→ **ACTION ITEM**
Your reply should be one number, which is how many lines in the listing below contain "substitutions".

→ **DATA SUPPLIED**
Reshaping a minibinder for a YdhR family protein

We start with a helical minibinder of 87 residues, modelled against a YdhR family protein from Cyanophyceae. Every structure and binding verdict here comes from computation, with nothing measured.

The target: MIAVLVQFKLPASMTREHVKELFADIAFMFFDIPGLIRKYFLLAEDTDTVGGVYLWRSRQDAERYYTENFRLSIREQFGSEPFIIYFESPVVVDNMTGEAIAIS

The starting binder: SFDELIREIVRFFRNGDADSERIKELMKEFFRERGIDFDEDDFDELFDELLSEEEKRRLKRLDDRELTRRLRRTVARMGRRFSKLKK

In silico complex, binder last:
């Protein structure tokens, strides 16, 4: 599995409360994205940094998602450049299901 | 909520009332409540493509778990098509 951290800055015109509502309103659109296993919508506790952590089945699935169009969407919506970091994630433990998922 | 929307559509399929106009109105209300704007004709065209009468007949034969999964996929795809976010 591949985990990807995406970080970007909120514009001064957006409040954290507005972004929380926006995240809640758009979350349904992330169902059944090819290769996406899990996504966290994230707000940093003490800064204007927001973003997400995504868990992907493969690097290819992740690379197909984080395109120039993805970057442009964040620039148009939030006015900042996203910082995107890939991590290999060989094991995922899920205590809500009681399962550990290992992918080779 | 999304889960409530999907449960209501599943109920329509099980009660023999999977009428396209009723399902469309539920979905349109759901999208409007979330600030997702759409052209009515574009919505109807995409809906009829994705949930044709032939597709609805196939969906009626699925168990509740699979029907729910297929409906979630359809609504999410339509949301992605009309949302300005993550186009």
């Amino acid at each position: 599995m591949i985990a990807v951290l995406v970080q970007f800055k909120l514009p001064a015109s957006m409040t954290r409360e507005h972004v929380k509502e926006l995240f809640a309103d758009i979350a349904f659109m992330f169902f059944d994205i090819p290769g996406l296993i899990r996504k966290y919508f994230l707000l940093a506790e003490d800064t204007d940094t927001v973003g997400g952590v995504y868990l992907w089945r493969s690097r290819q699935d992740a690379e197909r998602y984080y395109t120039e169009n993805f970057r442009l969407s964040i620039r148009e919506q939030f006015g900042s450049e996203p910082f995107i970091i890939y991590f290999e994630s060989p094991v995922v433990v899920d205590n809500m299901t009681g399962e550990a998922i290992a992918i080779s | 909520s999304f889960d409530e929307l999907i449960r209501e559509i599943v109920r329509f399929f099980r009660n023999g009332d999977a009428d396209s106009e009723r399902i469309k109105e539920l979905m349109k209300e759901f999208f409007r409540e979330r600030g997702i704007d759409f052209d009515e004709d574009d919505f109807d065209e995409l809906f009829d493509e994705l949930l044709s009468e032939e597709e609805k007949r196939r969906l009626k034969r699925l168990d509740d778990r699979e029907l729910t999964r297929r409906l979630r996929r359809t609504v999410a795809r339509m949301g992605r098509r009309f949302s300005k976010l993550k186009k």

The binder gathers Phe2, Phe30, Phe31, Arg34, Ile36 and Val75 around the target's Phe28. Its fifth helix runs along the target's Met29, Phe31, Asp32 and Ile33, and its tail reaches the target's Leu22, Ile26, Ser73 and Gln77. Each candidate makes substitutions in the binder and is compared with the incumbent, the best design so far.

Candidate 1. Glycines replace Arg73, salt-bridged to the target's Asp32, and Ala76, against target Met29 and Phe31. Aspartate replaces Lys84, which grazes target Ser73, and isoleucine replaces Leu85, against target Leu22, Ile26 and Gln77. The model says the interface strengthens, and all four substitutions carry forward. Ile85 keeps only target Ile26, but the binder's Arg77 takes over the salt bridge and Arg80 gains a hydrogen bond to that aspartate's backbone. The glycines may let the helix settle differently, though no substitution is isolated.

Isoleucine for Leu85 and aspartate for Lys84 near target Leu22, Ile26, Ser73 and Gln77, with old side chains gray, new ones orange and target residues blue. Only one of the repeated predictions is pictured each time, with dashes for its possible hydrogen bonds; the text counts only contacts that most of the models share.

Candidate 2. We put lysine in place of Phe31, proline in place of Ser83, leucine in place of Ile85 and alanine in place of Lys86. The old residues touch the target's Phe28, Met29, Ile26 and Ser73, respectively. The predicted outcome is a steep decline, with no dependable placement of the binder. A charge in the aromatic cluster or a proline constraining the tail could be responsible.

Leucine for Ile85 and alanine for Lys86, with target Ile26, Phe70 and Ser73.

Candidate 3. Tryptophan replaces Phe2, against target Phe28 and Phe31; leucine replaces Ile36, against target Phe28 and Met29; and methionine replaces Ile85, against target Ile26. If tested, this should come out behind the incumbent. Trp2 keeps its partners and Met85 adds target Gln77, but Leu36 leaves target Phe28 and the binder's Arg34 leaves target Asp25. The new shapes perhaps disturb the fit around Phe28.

→ **OUTPUT BELOW**
2